Les droits élémentaires des Palestiniens sont de manière catastrophique bafoués ; ils sont privés du droit de retour à leur maison et  à leur pays natal. Les crimes commis à l’encontre du peuple palestinien est une violence institutionnalisée. L’apartheid s’avère un terme très pâle ou trop faible pour la décrire.

La crise syrienne n’a pas d’issue militaire

La tragédie humanitaire en Syrie est un exemple douloureux de la propagation de violence et d’extrémisme dans notre région.

Depuis le déclenchement de la crise, depuis que des acteurs régionaux en acheminant des équipements et des armes vers la Syrie et en renforçant les groupes extrémistes, cherchent à militariser cette crise, nous n’avons eu de cesse d’insister sur le fait que la crise syrienne n’avait pas d’issue militaire.

On ne peut pas cacher derrière des expressions humaines, les objectifs stratégiques et expansionnistes et la perturbation de l’équilibre régionale.

L’objectif conjoint de la Communauté internationale consiste à mettre rapidement fin au massacre des civils innocents.  

 

L’usage d’armes chimique interdit

La RII condamne dans les termes les plus vifs tout usage d’armes chimique et se réjouit de que la Syrie ait adhéré à la convention sur l’interdiction de l’emploi d’armes chimique . l’Iran croit que l’accès des groupes extrémistes et des terroristes  à ce genre d’armes de destruction massive constitue le plus grand danger auquel risque à avoir faire face la région.

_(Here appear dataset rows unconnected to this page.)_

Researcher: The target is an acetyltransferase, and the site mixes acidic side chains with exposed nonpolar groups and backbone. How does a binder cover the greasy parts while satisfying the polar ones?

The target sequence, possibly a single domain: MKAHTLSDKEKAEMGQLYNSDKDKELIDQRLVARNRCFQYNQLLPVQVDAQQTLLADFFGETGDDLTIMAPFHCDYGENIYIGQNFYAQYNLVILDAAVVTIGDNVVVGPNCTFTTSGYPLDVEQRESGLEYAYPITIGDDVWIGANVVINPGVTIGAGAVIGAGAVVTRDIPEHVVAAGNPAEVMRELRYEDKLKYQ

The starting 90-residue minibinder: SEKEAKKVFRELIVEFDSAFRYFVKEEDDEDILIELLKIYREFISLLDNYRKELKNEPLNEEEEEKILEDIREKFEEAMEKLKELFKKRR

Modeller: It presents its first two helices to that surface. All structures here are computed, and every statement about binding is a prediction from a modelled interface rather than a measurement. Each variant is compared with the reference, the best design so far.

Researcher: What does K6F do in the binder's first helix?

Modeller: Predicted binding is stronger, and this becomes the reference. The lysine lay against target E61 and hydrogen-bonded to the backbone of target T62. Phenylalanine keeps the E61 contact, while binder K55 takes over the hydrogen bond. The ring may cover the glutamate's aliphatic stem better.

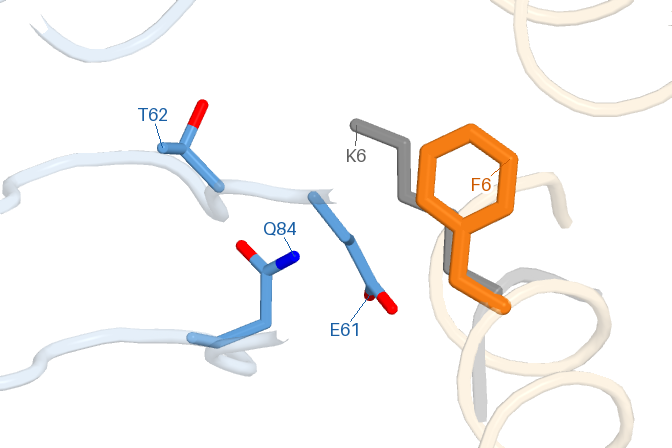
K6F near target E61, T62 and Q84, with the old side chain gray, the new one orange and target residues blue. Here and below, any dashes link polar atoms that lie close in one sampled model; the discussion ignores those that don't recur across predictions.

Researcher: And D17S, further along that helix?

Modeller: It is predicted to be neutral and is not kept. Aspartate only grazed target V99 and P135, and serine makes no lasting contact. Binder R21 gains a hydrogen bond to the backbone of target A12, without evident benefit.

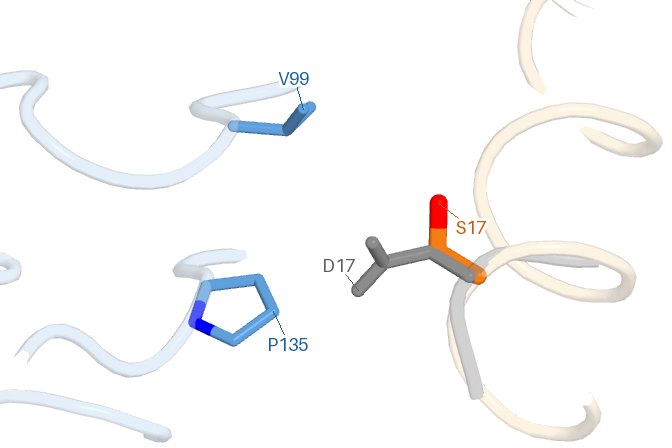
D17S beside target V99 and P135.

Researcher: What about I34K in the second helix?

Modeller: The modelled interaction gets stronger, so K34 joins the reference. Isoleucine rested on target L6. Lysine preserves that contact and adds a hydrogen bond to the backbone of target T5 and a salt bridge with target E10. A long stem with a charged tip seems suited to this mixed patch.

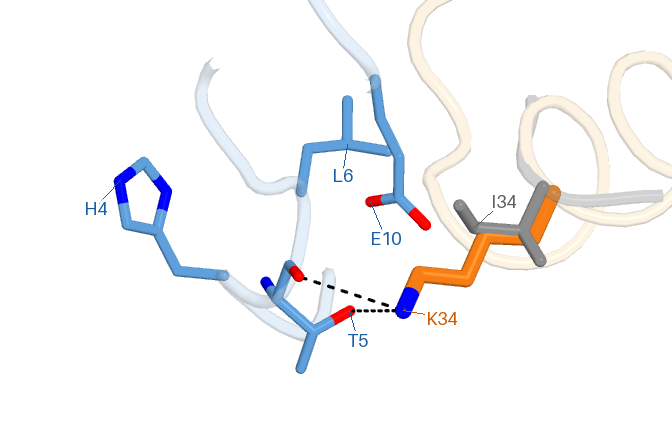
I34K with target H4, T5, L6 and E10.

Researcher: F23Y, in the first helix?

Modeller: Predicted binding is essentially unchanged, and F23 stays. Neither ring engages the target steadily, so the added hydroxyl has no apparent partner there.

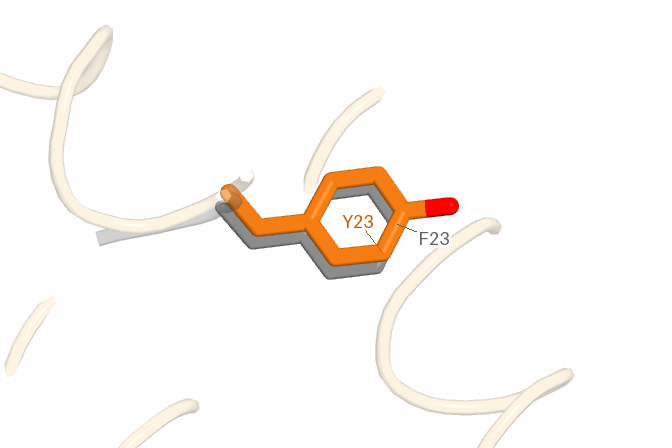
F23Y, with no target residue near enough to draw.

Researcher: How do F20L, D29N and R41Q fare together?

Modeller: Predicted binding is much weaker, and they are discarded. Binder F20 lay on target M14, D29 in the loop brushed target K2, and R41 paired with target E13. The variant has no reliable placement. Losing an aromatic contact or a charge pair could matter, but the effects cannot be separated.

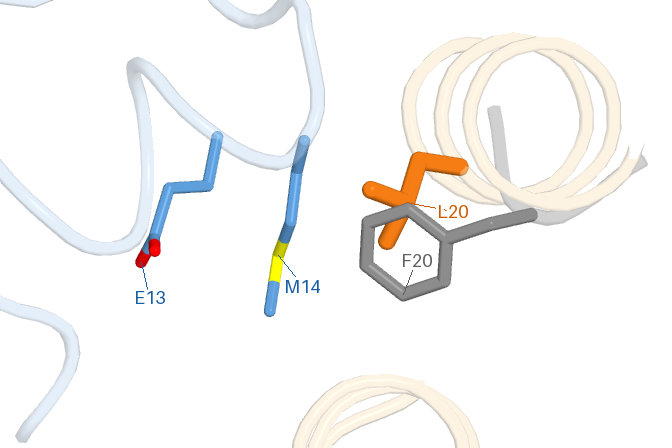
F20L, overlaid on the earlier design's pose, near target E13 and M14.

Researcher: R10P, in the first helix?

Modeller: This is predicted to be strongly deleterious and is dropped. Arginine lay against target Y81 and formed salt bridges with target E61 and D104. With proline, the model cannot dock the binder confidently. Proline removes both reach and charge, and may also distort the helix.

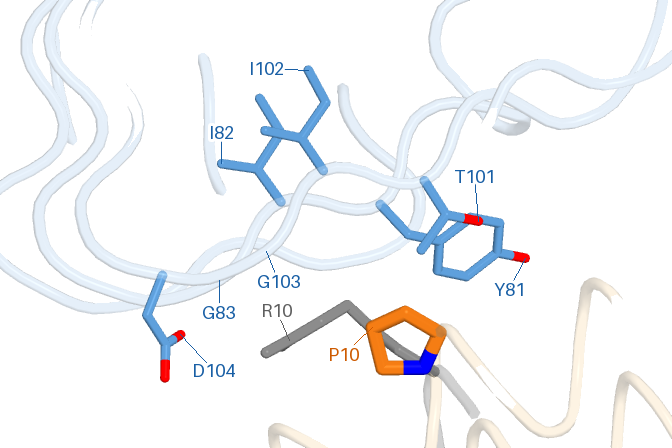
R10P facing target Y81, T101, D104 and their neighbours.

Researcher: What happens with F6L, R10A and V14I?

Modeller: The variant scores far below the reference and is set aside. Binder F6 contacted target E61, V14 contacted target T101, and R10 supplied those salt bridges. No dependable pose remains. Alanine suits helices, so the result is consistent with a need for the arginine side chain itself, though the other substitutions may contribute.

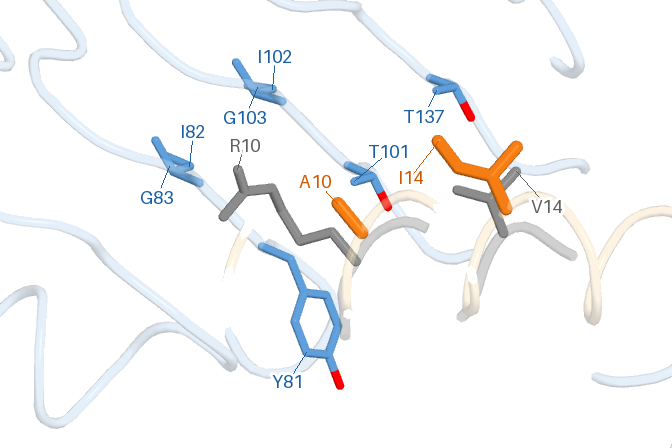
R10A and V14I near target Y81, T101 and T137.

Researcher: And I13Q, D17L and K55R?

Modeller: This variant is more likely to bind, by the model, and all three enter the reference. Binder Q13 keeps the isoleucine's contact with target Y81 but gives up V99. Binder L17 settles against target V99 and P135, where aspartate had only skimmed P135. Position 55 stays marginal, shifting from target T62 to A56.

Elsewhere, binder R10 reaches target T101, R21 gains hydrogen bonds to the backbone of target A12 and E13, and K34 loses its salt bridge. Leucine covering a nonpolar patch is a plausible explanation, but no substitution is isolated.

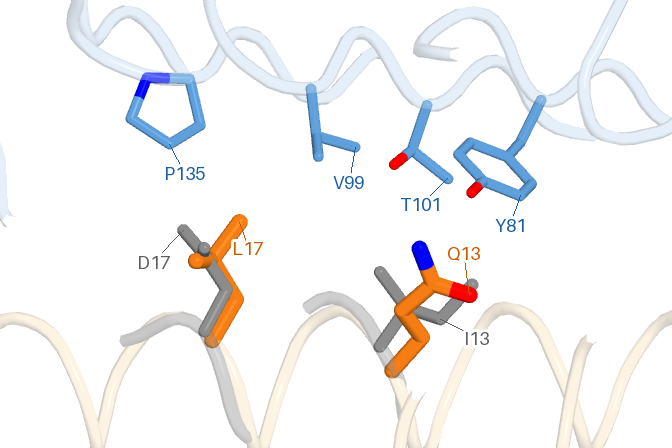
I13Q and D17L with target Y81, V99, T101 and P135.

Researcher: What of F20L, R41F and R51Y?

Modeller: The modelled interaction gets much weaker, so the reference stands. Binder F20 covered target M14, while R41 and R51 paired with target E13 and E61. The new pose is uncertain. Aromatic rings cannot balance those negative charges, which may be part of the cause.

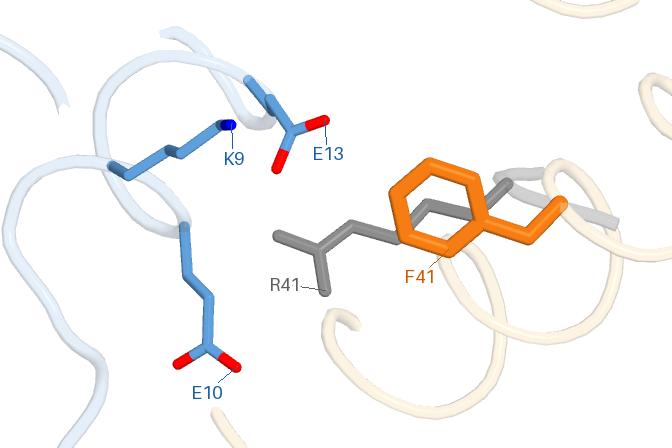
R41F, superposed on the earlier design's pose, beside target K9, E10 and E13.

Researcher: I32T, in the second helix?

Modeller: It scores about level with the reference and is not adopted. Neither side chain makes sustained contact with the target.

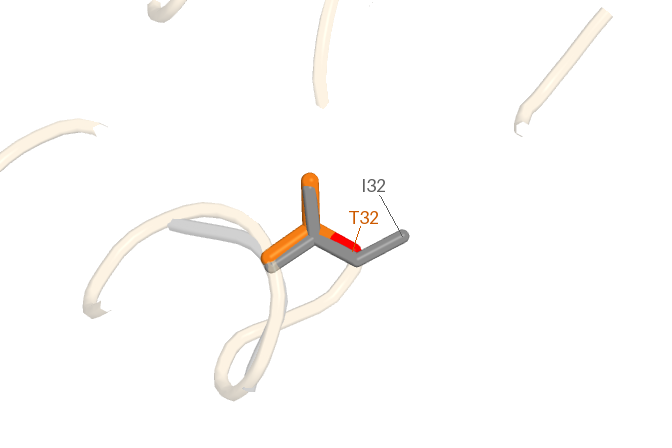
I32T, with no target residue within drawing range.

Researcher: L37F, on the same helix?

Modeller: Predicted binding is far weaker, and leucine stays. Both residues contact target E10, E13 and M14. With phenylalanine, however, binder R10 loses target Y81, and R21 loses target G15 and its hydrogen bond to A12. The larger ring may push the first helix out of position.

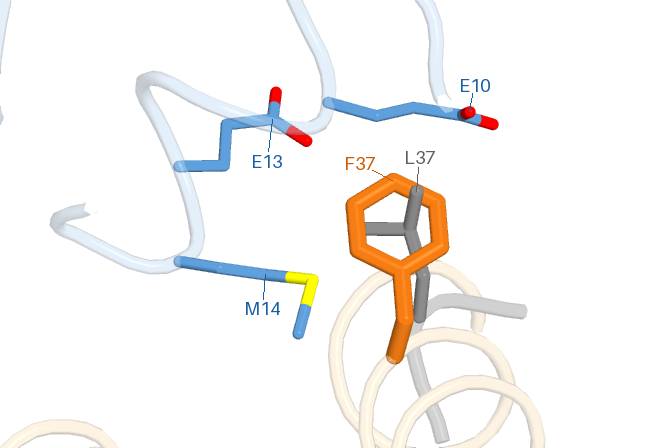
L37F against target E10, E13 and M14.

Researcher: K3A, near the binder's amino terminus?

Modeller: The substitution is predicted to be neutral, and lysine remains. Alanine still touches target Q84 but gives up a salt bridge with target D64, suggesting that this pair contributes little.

Le recours illégal et inefficace à la menace ou à l’emploie de la force , non plus ne saura apaiser les violences, au contraire ils contribuent à étendre la crise dans toute la région. Le terrorisme et l’assassinat des innocents sont les manifestations les plus extrême de la violence et de l’extrémisme. Le terrorisme est un fléau global, extra frontalier.

 

 L’utilisation des drones contre les civils condamnés

Une autre forme de la violence et de l’extrémisme est celle qui se déroule au nom de la lutte contre le terrorisme. C’est une lutte qui implique les drones  qui tuent les innocents. Il s’agit là aussi d’un acte répréhensible et condamnable. Il convient que je revienne sur le meurtre des savants  atomistes iraniens . Pour avoir commis quel crime ont-ils été assassinés ? et la question qui mériter d’être posée à l’Onu et au Conseil de Sécurité est la suivante : les auteurs de ces assassinats ont –ils été condamnés ?

 

Les sanctions  injustes, manifestation de la violence et du bellicisme

Les sanctions injustes constituent elles-aussi  l’une des  manifestations de la violence et qui sont essentiellement contre la paix et inhumaines. Ces sanctions, au contraire de la propagande qui est celle de leurs auteurs, ne nuisent pas aux gouvernements et à l’élite politique mais à la population civile qui est sacrifié sur l’autel des querelles politiques.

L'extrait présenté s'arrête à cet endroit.